By Western Infidels (not verified) on 14 Mar 2006 #permalink

The crazy numbering was an artifact of the way the study was generated: We used birthdays as a way to divide participants into groups; each group was then skipped forward to answer a different set of questions. Survey Monkey wants us to consecutively number each question, even if some of them are skipped.

Every group answered the final question about the colors. (Though only about half the participants actually gave a response!)

Any other questions?

I'm surprised even half gave a response...looked grey to me!

If you used birthday to assign groups, that's not exactly random assignment is it? Or was birthday something you were actually looking at?

My guess is it had something to do with "feeling blue" (i.e. I was asked to think of a sad situation) and actually seeing cool, blue, colours in an ambiguous landscape. Am I close?

Phronk --

Yes, you're close. We tried to induce three different emotions: Happiness, Sadness, and Anger, (plus a control) and then showed an ambiguous picture to see whether the different induced emotions caused people to see different colors. On Thursday, we'll post a writeup of the scientific study that inspired this Casual Friday. Then, hopefully, on Friday, we'll report our own dramatic results.

Or quite possibly, the lack thereof!

I don't think the month of birth should bias the results, but if you can think of a better way of dividing hundreds of respondents into four roughly equal groups without using a random-number generator (not available on surveymonkey), I'd like to hear it.

Birthday seems pretty random to me...unless you're one of those astrology gurus who believes the stars' alignment caused you to see a particular color. I thought about something that made me angry and saw blue...but i think I chose that because that was the closest option to grey. My guess is that most people saw blue - am i right?

Carolyn,

I haven't started the analysis yet (I'm still working on today's post!), but just looking quickly at the data I wouldn't say that any one color is dominating. Lots of people picked lots of different colors. We'll see on Friday what a closer analysis reveals.

My own experience was that I would read a colour-name, and then look for that colour in the picture above, and then read another colour-name and test for that colour and so on -- of course I saw glimpses of each of the colours in turn! ...I tend to be quite prone to suggestion.

But when the cognitive-perceptual effect that we're testing for is slight (as I imagine this one is?) then the experiment has to be very carefully designed; the cues implicit in the structure/formatting of the survey can have as large an influence as the cogntive effect that we're trying to examine.

I guess it's just difficult to do through Survey Monkey.
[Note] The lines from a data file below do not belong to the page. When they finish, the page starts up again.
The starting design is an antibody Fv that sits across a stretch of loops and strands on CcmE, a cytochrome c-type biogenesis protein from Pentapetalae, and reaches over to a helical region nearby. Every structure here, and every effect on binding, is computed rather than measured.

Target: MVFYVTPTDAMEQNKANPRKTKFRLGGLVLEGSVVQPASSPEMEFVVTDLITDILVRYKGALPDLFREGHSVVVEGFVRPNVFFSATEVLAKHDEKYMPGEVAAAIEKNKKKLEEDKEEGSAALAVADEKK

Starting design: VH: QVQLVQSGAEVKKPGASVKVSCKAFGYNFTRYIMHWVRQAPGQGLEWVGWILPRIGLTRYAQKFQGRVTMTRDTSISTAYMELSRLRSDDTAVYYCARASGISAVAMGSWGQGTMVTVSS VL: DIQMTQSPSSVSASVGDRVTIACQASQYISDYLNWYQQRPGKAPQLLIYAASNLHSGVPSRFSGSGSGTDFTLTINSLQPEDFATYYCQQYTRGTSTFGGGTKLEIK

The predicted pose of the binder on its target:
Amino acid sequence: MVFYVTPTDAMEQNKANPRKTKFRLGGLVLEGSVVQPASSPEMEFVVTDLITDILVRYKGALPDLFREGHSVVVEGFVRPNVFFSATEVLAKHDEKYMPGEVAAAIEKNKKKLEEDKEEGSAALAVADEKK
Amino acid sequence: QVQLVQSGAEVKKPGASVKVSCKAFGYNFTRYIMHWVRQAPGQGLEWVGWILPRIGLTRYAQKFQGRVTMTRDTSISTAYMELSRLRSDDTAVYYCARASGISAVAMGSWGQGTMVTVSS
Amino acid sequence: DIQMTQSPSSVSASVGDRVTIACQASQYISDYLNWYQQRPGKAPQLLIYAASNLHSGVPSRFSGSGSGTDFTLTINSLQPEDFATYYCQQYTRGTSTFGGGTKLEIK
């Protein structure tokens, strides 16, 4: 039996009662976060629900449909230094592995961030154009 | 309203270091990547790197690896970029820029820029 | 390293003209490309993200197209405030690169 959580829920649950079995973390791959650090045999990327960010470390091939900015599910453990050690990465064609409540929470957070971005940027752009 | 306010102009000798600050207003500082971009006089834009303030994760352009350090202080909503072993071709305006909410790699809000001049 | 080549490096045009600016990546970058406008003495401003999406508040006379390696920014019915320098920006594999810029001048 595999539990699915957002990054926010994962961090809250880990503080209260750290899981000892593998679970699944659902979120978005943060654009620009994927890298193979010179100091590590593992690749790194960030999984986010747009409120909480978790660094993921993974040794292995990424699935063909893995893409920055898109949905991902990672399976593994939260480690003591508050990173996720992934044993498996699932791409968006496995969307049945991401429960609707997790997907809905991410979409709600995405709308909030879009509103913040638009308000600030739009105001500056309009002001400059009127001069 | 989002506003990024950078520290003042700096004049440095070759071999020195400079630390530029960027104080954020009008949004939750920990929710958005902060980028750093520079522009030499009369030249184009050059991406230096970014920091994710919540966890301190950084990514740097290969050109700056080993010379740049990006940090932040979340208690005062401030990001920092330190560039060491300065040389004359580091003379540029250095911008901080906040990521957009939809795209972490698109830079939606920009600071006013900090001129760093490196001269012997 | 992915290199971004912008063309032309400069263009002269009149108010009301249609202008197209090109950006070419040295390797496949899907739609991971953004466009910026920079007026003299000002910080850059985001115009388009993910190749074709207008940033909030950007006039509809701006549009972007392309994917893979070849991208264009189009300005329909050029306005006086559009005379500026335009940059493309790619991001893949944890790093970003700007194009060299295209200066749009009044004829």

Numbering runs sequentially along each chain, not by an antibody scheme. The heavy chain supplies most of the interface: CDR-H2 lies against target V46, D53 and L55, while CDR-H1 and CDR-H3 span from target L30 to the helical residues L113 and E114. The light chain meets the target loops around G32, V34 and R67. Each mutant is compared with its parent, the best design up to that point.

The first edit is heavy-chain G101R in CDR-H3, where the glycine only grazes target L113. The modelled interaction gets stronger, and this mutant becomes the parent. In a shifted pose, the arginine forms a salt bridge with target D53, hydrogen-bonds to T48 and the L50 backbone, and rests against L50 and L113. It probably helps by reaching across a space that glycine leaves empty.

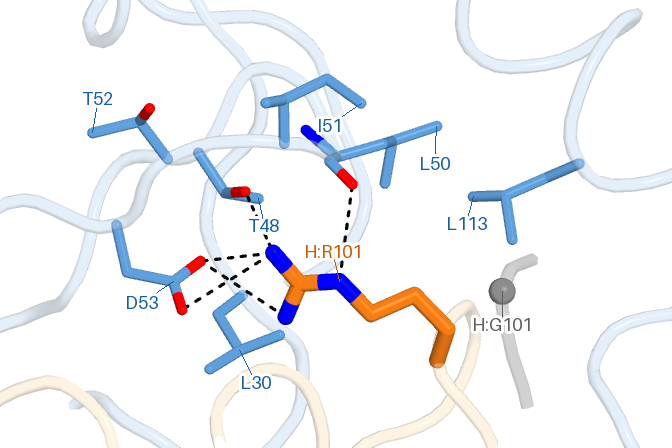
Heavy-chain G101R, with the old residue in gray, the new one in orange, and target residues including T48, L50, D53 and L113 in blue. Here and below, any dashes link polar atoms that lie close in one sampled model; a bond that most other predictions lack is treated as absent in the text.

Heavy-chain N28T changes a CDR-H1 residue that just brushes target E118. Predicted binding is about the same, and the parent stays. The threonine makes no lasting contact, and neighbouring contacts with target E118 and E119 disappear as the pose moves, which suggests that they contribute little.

Perhaps the experiment would have been stronger if people were given a smaller selection of colours to choose from?

By Chris Honey (not verified) on 16 Mar 2006 #permalink

Yay! Very interesting study.

I guess a birthday is the best you can do without a random number generator or table.

But you never know...there is evidence for time of birth having an effect on certain things. Without getting into astrology, you can think of worldly things...e.g. a baby born in October will experience cold weather and snowy white landscapes as their first taste of the world. A July baby will experience warmth and green. Could this have an effect on colours seen in an ambiguous landscape? Unlikely...but it can't be ruled out.

Maybe a smarter person than I can come up with a way for true randomization. Not that it's critical for informal research like this, but it'd be a nice improvement.